The other story is the strangest, and most unfortunate: what begins as a story about Turk coming to terms with the slight Gen-X misogyny within himself, slowly morphs into a story that’s more about Cox and his feelings than it is about Turk. To some degree, this is probably a good thing – the potential for the show to try and throw a wrench into his relationship with Carla for some drama is a tough one to resist – but how it sidelines Turk just so Dr. Cox can be horny for someone nearly half his age is less exciting and enlightening than it sounds (which is not much at all). Sure, it’s fun to see Turk flash his butt at Cox as he tries to help Perry get his groove back, but after the six-minute mark, he’s simply a sidekick in someone else’s story (which is not much else but “Cox is weak to strong women and is still oddly obsessing over Carla”, a observation on Cox’s stagnancy I don’t think the series actually intended), reducing his presence in the newly confident intern trio in the show’s impressive opening tracking shot to a faint whisper by the end of the episode .

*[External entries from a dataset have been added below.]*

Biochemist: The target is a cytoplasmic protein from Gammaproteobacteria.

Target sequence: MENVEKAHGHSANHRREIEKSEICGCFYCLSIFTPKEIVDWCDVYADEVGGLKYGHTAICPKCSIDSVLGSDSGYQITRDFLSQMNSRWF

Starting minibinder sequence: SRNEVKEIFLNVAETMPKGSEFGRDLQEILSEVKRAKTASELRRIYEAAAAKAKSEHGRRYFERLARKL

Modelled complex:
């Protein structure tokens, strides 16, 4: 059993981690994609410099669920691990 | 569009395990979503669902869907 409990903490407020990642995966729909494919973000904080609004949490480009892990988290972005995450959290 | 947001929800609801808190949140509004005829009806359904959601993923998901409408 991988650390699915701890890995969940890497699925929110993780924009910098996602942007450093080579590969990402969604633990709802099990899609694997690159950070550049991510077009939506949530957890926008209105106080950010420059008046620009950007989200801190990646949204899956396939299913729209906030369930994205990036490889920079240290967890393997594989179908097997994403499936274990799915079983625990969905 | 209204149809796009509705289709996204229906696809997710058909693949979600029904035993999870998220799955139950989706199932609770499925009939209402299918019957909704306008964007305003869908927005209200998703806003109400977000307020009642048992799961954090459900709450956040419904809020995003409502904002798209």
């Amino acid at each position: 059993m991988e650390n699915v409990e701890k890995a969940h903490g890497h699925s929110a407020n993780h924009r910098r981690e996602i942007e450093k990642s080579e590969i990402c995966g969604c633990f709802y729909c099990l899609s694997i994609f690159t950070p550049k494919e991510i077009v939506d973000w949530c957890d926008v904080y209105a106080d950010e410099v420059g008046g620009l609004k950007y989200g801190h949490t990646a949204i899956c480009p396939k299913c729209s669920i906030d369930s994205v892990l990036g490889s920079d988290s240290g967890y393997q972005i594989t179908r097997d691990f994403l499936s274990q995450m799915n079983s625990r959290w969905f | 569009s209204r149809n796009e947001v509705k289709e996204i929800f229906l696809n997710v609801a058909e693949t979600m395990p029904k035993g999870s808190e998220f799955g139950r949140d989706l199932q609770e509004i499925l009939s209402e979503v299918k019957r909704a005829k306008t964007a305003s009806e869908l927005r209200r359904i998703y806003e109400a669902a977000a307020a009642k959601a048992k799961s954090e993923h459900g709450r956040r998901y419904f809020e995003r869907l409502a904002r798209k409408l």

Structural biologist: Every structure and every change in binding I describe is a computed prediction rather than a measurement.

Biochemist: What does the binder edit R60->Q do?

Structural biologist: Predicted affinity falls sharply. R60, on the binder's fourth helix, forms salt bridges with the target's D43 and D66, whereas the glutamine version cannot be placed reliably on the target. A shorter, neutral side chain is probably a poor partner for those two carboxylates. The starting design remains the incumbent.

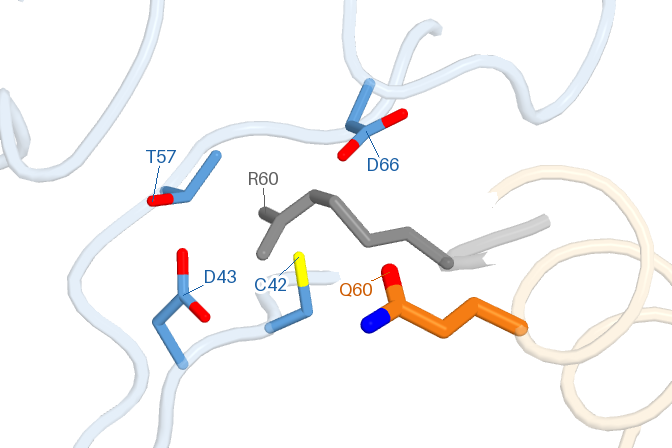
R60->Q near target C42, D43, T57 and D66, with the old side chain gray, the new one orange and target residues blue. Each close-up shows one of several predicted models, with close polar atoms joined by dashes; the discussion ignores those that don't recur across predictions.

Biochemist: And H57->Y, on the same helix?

Still, “My Student” is one of the first stories where it feels like it has a consistent grasp on what it wants to do with Elliot’s character, finally able to divorce her story from J.D.’s and give it some depth as the show heads into the homestretch of its freshman. It unfortunately comes in an episode that is a weaker one for its other lead characters – this kind of allows her story to shine through even more, though, reinforcing the smart decision to ultimately anchor this story to her, rather than J.D. or Turk.

Grade: C+

Other thoughts/observations:

  • Todd’s “what the hell just happened?” is one of his greatest reaction shots in the whole series.
  • Dr. Kelso’s “LL Cool Reid” rant is another great one, in a long line of quality Kelso teardowns across this first season.
  • Cox: “I love the part right before we start hating each other.” Go to therapy, dude!
  • “Give me some hungry chickens…. you not hungry enough, give me some more.”